Wednesday, 3 April 2024

Lillian Nećakov: What My Father Wrote, He Wrote On My Brother’s Skin

The world ended where our driveway met the daffodils. I remember years of darkness, barely a light bulb or two, dirty laundry and my brother setting botched fires.  

Sometimes my father’s ache was a fist, sometimes a Chevrolet. My brother, the river he bled and I, just a tiny hollow-boned sparrow, unable to call out for mercy.

A broken mouth - the moment sound scattered - my father busting out of himself, jawbone, kidney, breathe, oil, puddles of milk, a life before this life, cancer, everything I can’t tell you. 

Maybe that’s how history is made.

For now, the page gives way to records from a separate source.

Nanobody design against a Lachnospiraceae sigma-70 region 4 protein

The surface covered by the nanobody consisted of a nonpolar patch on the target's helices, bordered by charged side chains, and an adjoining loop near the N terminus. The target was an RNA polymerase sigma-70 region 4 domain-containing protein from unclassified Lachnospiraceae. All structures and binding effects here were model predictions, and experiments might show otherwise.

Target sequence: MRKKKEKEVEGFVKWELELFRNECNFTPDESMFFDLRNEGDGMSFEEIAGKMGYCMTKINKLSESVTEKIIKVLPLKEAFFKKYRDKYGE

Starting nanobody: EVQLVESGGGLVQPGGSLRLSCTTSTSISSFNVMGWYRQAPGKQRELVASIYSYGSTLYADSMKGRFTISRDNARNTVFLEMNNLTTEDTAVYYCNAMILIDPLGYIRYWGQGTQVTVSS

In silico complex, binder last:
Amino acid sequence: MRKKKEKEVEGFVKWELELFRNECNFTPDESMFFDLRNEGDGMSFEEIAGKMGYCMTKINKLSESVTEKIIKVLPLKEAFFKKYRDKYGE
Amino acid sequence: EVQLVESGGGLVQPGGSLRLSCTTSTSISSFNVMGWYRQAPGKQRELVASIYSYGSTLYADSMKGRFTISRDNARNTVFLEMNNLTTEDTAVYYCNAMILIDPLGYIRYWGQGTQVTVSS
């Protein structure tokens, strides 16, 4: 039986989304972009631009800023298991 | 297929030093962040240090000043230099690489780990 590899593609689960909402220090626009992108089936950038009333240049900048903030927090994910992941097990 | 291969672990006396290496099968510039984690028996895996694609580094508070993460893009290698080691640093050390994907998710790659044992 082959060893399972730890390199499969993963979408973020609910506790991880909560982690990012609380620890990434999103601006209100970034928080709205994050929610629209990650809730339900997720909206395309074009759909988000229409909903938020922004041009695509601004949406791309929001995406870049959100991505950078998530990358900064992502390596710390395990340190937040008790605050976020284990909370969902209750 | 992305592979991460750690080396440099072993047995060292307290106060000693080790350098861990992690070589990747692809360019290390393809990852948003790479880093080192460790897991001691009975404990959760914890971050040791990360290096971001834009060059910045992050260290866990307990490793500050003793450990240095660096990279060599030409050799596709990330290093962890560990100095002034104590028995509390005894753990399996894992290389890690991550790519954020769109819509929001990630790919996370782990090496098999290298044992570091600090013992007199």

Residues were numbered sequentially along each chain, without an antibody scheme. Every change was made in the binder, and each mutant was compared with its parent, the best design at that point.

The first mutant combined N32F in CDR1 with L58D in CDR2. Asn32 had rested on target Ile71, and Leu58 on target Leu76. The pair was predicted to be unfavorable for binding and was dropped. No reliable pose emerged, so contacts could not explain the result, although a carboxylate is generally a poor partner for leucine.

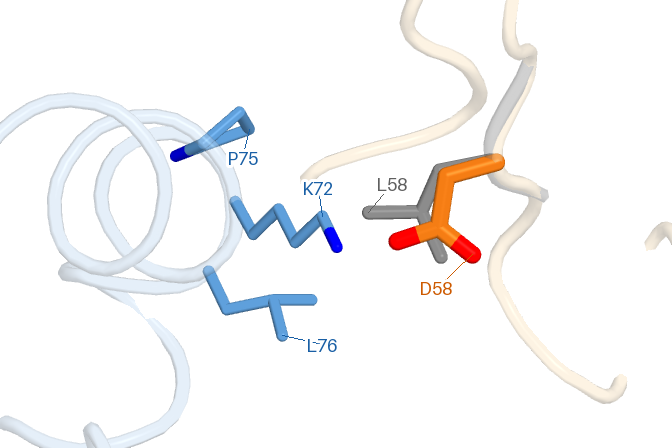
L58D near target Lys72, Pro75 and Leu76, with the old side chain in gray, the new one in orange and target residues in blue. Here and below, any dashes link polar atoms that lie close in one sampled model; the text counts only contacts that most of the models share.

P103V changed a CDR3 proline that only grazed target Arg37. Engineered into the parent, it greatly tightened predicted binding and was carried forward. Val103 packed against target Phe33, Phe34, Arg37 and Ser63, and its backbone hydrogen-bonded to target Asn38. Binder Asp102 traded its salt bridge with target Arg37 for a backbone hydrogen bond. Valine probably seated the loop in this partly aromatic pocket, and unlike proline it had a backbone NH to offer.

Maybe the house grew into a memory hole, an entry wound that swallowed back all our orphaned parts.

Maybe nothing was far fetched, maybe by spell or by song a church could grow between the stitches, maybe the body could hex itself out of heredity.

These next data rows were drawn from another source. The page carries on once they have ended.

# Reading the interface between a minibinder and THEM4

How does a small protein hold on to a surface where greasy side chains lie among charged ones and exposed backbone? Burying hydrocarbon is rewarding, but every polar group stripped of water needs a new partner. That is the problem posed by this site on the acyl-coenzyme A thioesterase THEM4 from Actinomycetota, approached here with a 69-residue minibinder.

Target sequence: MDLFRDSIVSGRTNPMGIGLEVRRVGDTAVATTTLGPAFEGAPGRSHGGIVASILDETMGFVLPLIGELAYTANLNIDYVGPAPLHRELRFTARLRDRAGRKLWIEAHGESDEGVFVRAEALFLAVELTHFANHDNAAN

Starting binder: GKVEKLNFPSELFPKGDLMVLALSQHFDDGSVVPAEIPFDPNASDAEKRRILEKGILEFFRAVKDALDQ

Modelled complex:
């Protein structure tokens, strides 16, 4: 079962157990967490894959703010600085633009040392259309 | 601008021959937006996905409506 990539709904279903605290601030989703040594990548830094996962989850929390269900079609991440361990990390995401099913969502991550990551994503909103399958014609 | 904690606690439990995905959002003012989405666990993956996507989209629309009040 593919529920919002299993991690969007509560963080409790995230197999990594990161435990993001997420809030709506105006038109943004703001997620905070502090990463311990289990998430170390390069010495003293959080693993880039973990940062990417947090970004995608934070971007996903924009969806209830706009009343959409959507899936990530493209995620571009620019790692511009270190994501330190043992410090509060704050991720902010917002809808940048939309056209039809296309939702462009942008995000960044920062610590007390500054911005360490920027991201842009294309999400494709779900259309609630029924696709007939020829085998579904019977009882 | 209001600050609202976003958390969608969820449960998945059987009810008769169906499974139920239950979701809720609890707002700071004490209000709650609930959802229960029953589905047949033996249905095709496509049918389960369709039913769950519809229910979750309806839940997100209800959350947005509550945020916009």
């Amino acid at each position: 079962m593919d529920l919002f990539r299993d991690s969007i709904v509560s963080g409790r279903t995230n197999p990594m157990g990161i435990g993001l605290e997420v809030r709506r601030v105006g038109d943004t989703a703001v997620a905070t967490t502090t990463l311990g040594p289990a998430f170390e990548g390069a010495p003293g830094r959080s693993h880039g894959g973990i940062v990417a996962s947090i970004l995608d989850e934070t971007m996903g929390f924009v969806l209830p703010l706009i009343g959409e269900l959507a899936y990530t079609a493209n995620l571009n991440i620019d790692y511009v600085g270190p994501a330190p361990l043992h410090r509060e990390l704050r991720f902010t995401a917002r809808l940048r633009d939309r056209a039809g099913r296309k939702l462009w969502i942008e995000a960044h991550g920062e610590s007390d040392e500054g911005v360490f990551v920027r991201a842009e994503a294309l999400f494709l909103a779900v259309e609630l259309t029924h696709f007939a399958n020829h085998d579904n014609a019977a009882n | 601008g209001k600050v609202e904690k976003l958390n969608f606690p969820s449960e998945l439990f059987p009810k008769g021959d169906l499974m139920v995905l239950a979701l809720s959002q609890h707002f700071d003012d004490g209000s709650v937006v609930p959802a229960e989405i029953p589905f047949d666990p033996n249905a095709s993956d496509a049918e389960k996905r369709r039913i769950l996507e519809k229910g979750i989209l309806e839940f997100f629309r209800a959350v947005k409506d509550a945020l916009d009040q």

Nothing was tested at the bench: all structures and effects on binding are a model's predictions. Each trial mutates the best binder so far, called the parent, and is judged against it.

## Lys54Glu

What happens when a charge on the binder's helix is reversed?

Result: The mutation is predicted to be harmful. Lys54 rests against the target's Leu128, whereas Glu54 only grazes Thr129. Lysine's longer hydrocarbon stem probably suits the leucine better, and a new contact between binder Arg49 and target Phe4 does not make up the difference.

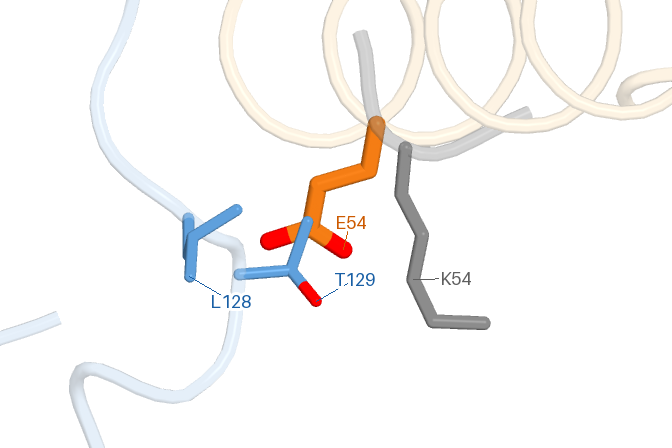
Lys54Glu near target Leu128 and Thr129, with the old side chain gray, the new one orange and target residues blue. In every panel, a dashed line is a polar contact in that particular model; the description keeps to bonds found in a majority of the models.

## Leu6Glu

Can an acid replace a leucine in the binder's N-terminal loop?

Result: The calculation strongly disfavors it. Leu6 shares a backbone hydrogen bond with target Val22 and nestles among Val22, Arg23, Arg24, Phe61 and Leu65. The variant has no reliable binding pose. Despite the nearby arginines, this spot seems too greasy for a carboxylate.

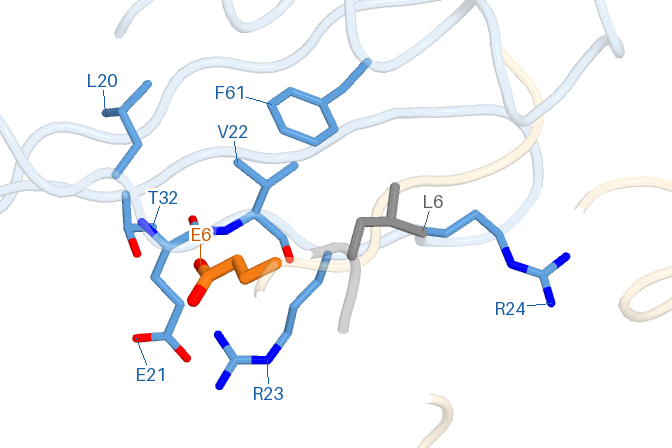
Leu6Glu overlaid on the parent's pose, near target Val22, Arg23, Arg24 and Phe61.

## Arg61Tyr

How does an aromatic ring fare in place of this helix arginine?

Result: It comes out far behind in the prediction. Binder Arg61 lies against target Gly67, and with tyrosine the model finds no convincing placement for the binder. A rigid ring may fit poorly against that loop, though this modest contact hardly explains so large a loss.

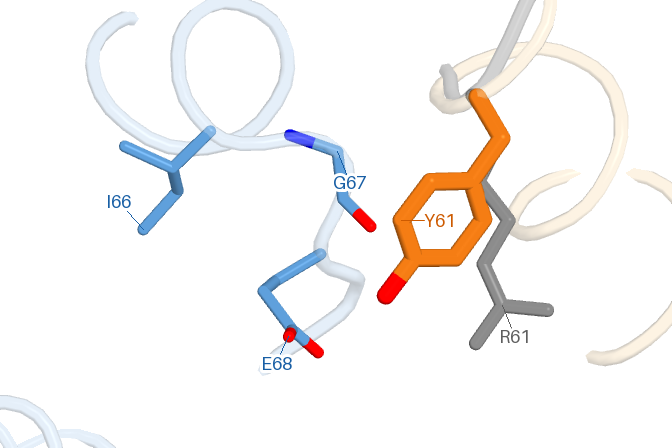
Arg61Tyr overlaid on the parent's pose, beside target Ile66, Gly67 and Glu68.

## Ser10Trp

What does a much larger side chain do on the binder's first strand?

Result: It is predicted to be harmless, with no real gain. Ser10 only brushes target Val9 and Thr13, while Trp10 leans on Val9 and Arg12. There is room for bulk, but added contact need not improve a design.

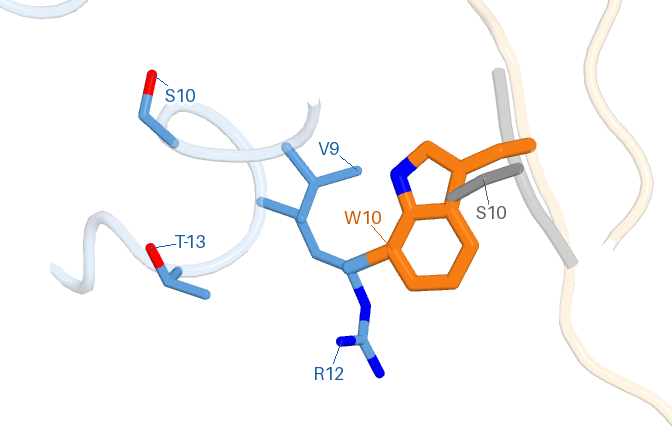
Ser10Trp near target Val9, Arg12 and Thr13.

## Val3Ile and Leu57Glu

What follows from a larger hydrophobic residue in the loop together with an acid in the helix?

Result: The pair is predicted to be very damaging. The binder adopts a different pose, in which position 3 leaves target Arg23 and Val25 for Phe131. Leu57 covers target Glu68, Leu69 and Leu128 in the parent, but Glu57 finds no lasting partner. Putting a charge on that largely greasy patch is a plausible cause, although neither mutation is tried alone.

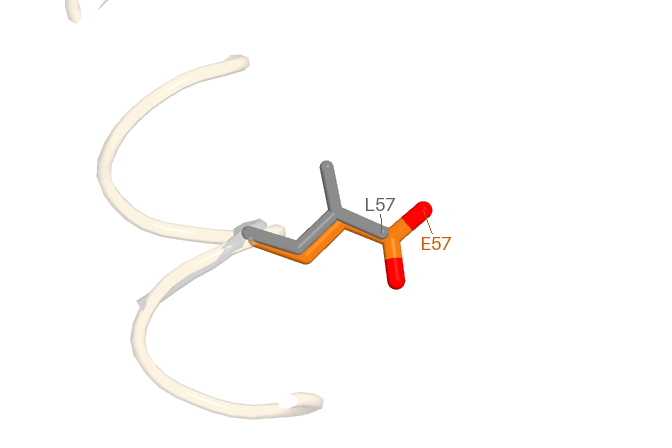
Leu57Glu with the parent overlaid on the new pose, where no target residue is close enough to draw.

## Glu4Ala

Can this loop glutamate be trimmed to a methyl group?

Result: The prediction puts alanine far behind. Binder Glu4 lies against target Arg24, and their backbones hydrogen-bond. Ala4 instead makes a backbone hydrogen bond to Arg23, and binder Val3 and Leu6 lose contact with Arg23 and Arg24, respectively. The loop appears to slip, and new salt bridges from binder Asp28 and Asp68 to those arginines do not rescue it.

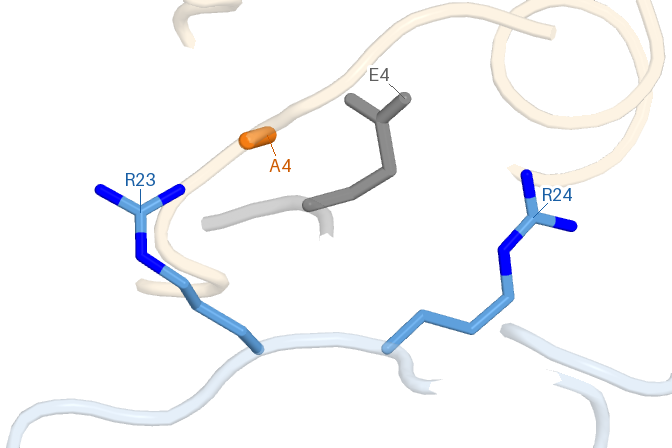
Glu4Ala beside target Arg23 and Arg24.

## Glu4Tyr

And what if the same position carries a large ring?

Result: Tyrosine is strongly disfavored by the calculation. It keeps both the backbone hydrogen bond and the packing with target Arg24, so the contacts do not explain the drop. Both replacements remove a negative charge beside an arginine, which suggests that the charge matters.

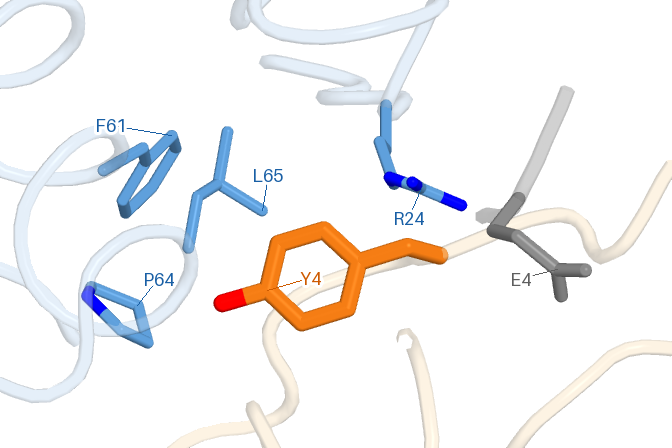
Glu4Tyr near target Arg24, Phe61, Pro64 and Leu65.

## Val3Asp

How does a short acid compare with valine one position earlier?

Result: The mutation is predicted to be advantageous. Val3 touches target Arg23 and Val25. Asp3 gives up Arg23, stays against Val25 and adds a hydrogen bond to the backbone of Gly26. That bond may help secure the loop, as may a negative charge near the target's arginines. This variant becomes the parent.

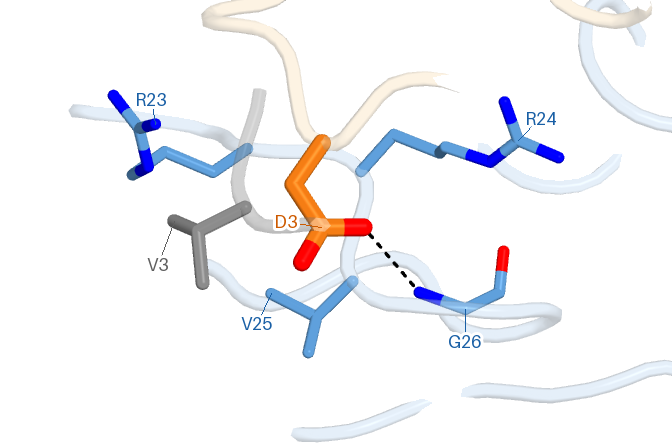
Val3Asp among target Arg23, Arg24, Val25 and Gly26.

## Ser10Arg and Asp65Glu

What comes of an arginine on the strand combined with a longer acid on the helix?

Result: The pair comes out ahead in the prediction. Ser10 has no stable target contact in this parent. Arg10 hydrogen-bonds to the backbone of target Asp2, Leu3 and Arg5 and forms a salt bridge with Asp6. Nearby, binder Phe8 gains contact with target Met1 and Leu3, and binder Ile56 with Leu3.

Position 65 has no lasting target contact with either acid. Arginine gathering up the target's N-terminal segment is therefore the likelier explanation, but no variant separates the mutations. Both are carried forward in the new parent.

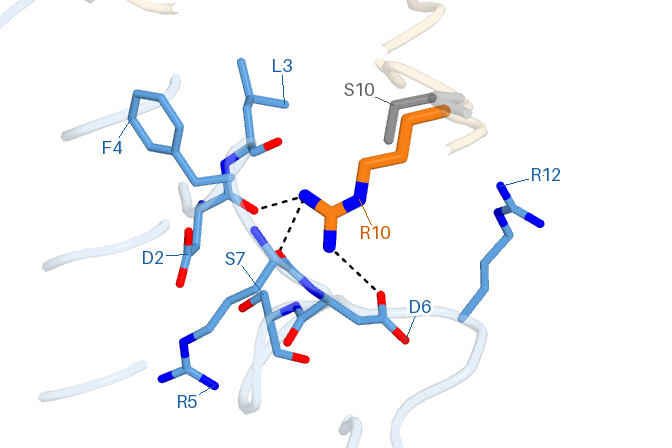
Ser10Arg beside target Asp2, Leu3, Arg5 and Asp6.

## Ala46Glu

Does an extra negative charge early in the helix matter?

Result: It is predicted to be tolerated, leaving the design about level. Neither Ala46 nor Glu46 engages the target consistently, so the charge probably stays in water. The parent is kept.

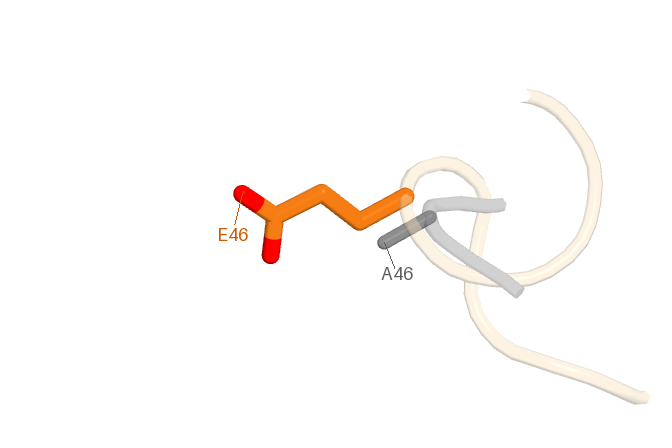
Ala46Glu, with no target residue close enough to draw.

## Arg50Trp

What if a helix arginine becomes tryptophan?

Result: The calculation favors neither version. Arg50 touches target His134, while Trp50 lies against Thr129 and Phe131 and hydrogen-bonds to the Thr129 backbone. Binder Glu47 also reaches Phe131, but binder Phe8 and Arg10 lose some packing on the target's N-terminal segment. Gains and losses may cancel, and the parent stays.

We counted it in dog years, one – much less harrowing than seven – the length of time she tried with magic too weak to save us.  

The sad steps of my ghost-mother as she moved from room to room gifting us honey, coins, water and a pair of finches-- bantam ruby hearts, one each, with which to begin again.


[Originally published in the collection 'Midnight Glossolalia', Meat for Tea Press, USA, 2023]


Lillian Nećakov is the author 8 full-length poetry collections including il virus (Anvil Press), Polaroids (Coach House Books) Midnight Glossolalia, a collaboration with Lauren Scharhag and Scott Ferry (Meat for Tea Press), and Duck Eats Yeast, Quacks, Explodes; Man Loses eye with Gary Barwin (Guernica Editions). She lives in Toronto, Canada.